**SUPPLIED DATA**

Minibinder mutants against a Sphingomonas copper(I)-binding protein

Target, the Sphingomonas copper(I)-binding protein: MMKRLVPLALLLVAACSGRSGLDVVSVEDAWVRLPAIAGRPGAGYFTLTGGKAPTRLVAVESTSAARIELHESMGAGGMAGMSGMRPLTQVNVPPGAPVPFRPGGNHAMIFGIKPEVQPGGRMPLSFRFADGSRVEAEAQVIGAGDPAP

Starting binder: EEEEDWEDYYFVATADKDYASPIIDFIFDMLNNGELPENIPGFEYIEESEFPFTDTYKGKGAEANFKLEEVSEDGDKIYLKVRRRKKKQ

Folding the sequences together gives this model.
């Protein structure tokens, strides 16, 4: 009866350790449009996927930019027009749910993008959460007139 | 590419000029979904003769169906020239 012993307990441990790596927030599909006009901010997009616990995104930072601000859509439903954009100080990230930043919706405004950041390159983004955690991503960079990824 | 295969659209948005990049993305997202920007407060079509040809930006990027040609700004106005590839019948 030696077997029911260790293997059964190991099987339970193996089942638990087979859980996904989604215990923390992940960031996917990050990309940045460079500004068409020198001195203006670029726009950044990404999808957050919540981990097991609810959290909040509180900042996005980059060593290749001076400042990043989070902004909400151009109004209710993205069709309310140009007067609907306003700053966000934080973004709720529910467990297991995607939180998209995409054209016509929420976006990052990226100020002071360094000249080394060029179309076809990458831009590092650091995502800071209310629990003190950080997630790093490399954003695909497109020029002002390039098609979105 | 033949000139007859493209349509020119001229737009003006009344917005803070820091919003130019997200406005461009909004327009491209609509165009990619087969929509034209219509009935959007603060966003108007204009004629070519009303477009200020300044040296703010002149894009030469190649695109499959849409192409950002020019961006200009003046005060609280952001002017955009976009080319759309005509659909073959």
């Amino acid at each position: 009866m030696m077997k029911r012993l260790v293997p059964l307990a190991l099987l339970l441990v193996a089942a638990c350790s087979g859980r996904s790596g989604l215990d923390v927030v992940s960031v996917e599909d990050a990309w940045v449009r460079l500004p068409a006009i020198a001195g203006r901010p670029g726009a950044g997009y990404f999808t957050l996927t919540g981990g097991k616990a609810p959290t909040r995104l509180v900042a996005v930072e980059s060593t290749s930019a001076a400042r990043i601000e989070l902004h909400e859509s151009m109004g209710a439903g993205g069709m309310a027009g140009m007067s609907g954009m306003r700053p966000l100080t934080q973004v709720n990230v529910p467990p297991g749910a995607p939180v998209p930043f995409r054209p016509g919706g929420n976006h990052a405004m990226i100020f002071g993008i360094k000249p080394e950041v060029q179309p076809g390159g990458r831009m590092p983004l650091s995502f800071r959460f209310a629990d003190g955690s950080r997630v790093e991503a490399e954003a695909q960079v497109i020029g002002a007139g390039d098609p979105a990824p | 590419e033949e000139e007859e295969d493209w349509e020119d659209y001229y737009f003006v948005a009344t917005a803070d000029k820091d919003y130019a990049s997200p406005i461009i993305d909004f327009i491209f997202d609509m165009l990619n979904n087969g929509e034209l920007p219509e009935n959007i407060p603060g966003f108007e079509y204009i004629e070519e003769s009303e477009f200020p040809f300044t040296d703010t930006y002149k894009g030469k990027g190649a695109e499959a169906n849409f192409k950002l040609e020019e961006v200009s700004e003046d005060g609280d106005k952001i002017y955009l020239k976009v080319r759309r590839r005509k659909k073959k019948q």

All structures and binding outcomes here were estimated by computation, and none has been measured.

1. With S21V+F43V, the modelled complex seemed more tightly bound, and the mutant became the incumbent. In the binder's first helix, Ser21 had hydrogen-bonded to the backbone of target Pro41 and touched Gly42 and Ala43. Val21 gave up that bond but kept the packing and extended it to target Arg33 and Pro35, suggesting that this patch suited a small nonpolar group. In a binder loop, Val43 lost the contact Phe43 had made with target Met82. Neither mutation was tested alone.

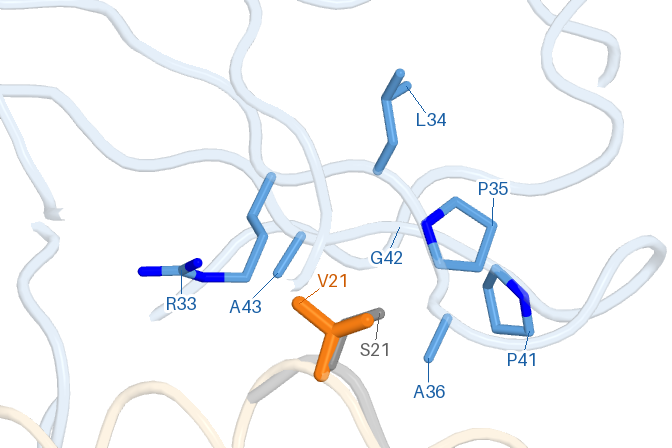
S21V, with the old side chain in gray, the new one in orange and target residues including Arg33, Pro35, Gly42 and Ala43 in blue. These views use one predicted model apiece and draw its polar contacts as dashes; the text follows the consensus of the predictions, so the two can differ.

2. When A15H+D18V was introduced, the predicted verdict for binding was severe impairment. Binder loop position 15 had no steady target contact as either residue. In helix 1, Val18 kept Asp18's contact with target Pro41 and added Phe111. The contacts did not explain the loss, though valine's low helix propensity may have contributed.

**TASK STATEMENT**
Taking each record in turn, retype it exactly and drop any picture.

**FINISHED EXERCISE**
Minibinder mutants against a Sphingomonas copper(I)-binding protein

Target, the Sphingomonas copper(I)-binding protein: MMKRLVPLALLLVAACSGRSGLDVVSVEDAWVRLPAIAGRPGAGYFTLTGGKAPTRLVAVESTSAARIELHESMGAGGMAGMSGMRPLTQVNVPPGAPVPFRPGGNHAMIFGIKPEVQPGGRMPLSFRFADGSRVEAEAQVIGAGDPAP

Starting binder: EEEEDWEDYYFVATADKDYASPIIDFIFDMLNNGELPENIPGFEYIEESEFPFTDTYKGKGAEANFKLEEVSEDGDKIYLKVRRRKKKQ

Folding the sequences together gives this model.
């Protein structure tokens, strides 16, 4: 009866350790449009996927930019027009749910993008959460007139 | 590419000029979904003769169906020239 012993307990441990790596927030599909006009901010997009616990995104930072601000859509439903954009100080990230930043919706405004950041390159983004955690991503960079990824 | 295969659209948005990049993305997202920007407060079509040809930006990027040609700004106005590839019948 030696077997029911260790293997059964190991099987339970193996089942638990087979859980996904989604215990923390992940960031996917990050990309940045460079500004068409020198001195203006670029726009950044990404999808957050919540981990097991609810959290909040509180900042996005980059060593290749001076400042990043989070902004909400151009109004209710993205069709309310140009007067609907306003700053966000934080973004709720529910467990297991995607939180998209995409054209016509929420976006990052990226100020002071360094000249080394060029179309076809990458831009590092650091995502800071209310629990003190950080997630790093490399954003695909497109020029002002390039098609979105 | 033949000139007859493209349509020119001229737009003006009344917005803070820091919003130019997200406005461009909004327009491209609509165009990619087969929509034209219509009935959007603060966003108007204009004629070519009303477009200020300044040296703010002149894009030469190649695109499959849409192409950002020019961006200009003046005060609280952001002017955009976009080319759309005509659909073959």
């Amino acid at each position: 009866m030696m077997k029911r012993l260790v293997p059964l307990a190991l099987l339970l441990v193996a089942a638990c350790s087979g859980r996904s790596g989604l215990d923390v927030v992940s960031v996917e599909d990050a990309w940045v449009r460079l500004p068409a006009i020198a001195g203006r901010p670029g726009a950044g997009y990404f999808t957050l996927t919540g981990g097991k616990a609810p959290t909040r995104l509180v900042a996005v930072e980059s060593t290749s930019a001076a400042r990043i601000e989070l902004h909400e859509s151009m109004g209710a439903g993205g069709m309310a027009g140009m007067s609907g954009m306003r700053p966000l100080t934080q973004v709720n990230v529910p467990p297991g749910a995607p939180v998209p930043f995409r054209p016509g919706g929420n976006h990052a405004m990226i100020f002071g993008i360094k000249p080394e950041v060029q179309p076809g390159g990458r831009m590092p983004l650091s995502f800071r959460f209310a629990d003190g955690s950080r997630v790093e991503a490399e954003a695909q960079v497109i020029g002002a007139g390039d098609p979105a990824p | 590419e033949e000139e007859e295969d493209w349509e020119d659209y001229y737009f003006v948005a009344t917005a803070d000029k820091d919003y130019a990049s997200p406005i461009i993305d909004f327009i491209f997202d609509m165009l990619n979904n087969g929509e034209l920007p219509e009935n959007i407060p603060g966003f108007e079509y204009i004629e070519e003769s009303e477009f200020p040809f300044t040296d703010t930006y002149k894009g030469k990027g190649a695109e499959a169906n849409f192409k950002l040609e020019e961006v200009s700004e003046d005060g609280d106005k952001i002017y955009l020239k976009v080319r759309r590839r005509k659909k073959k019948q």

All structures and binding outcomes here were estimated by computation, and none has been measured.

1. With S21V+F43V, the modelled complex seemed more tightly bound, and the mutant became the incumbent. In the binder's first helix, Ser21 had hydrogen-bonded to the backbone of target Pro41 and touched Gly42 and Ala43. Val21 gave up that bond but kept the packing and extended it to target Arg33 and Pro35, suggesting that this patch suited a small nonpolar group. In a binder loop, Val43 lost the contact Phe43 had made with target Met82. Neither mutation was tested alone.

S21V, with the old side chain in gray, the new one in orange and target residues including Arg33, Pro35, Gly42 and Ala43 in blue. These views use one predicted model apiece and draw its polar contacts as dashes; the text follows the consensus of the predictions, so the two can differ.

2. When A15H+D18V was introduced, the predicted verdict for binding was severe impairment. Binder loop position 15 had no steady target contact as either residue. In helix 1, Val18 kept Asp18's contact with target Pro41 and added Phe111. The contacts did not explain the loss, though valine's low helix propensity may have contributed.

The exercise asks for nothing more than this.